A top-down pirate action game — spiritual successor to Overboard! (PS1, 1997). Built in Godot 4.6.
Captain Wilf Marlow is one day from retirement — and he knows exactly how cursed it is to say that out loud. The Cosmic Bank has frozen his pension on the eve of the payout, scattered the assets across eleven dimensional branch offices to dodge an audit, and politely suggested he "raise a ticket".
So he's going to sail to every single branch office, fight his way past each regional manager, and collect the eleven signed tokens he needs to get what he is owed: enough money to open the Salmon R Us franchise across the rainy street from his flat. Not a farm. A franchise. He has the brochure memorised.
Tone: earnest absurdism — somewhere between Banjo-Tooie and The Good Place. Cosmic horror treated as a customer-service problem.
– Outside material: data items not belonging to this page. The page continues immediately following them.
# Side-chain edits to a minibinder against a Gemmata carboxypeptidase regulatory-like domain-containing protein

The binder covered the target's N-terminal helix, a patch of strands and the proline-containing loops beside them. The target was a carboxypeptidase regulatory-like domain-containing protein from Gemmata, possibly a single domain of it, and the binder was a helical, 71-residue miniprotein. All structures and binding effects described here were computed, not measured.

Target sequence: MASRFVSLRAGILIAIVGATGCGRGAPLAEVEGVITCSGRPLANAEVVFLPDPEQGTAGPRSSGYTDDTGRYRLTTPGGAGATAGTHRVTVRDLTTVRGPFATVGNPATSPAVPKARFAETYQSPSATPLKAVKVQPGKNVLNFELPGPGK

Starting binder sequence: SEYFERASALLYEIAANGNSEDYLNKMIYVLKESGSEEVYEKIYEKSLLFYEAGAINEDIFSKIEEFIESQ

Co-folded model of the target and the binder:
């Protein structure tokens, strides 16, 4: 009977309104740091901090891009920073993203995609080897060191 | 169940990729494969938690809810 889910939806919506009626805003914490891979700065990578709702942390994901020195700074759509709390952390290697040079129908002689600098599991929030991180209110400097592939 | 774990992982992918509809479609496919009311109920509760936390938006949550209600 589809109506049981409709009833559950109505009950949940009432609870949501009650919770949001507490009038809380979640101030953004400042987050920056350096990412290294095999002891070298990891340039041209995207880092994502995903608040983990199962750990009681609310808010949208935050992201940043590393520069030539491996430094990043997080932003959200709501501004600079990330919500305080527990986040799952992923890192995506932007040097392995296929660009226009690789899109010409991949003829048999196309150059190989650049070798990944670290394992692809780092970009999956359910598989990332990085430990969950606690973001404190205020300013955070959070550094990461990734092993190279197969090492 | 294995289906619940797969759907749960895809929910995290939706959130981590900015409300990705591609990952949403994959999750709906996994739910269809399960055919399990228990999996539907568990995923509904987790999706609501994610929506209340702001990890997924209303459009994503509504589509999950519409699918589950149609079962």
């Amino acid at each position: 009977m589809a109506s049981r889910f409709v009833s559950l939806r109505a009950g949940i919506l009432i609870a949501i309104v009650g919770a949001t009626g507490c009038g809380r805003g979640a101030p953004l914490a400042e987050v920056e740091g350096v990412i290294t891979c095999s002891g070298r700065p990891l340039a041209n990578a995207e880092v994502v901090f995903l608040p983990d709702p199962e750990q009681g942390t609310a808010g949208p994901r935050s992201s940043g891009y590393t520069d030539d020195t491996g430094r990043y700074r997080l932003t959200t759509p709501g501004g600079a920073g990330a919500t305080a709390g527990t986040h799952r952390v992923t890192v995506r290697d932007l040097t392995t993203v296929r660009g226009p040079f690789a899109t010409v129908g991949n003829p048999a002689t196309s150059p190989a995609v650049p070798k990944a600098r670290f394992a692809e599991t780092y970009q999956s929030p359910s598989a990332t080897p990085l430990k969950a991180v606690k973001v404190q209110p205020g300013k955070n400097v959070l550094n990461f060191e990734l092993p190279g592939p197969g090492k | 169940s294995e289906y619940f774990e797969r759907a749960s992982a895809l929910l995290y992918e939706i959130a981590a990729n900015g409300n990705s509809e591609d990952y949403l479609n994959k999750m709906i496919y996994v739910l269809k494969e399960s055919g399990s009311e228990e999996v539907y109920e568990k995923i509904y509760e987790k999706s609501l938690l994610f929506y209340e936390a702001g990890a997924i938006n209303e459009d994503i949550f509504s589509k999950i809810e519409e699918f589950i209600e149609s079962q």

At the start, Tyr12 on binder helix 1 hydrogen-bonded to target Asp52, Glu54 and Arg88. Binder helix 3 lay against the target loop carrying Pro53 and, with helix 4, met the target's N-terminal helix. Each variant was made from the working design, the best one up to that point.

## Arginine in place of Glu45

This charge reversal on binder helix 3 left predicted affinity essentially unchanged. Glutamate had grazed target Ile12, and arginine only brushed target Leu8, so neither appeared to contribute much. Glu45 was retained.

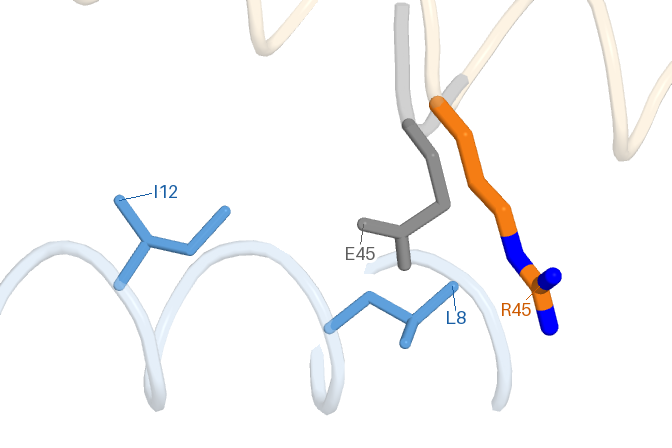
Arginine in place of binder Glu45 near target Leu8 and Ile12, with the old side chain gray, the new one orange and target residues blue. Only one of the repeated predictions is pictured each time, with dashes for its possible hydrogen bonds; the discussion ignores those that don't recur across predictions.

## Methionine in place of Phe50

Gruff, genre-savvy, bureaucratically exhausted. Sixty-something, British, not heroic — his motivation is entirely self-interested and he's at peace with that. Will argue with an Elder Thing about his pizza order before fighting it.
Sincere about exactly one thing: salmon. Carries a leather notebook of names for the fish he doesn't own yet. Knows optimal stocking densities by heart. Do not get him started.
A snarky seagull and former Cosmic Bank HR whistleblower. Quotes policy clauses at bosses mid-fight. Calls out "the salmon look" whenever Wilf drifts off mid-conversation.
Functions as navigator, conscience, and the only member of the crew who has actually read the pension scheme's terms and conditions.
Never raises his voice. Speaks exclusively in corporate euphemism — "we're going to need to loop back on that." Has been skimming pirate pensions for millennia; when the audit came due, he distributed the assets across eleven dimensions.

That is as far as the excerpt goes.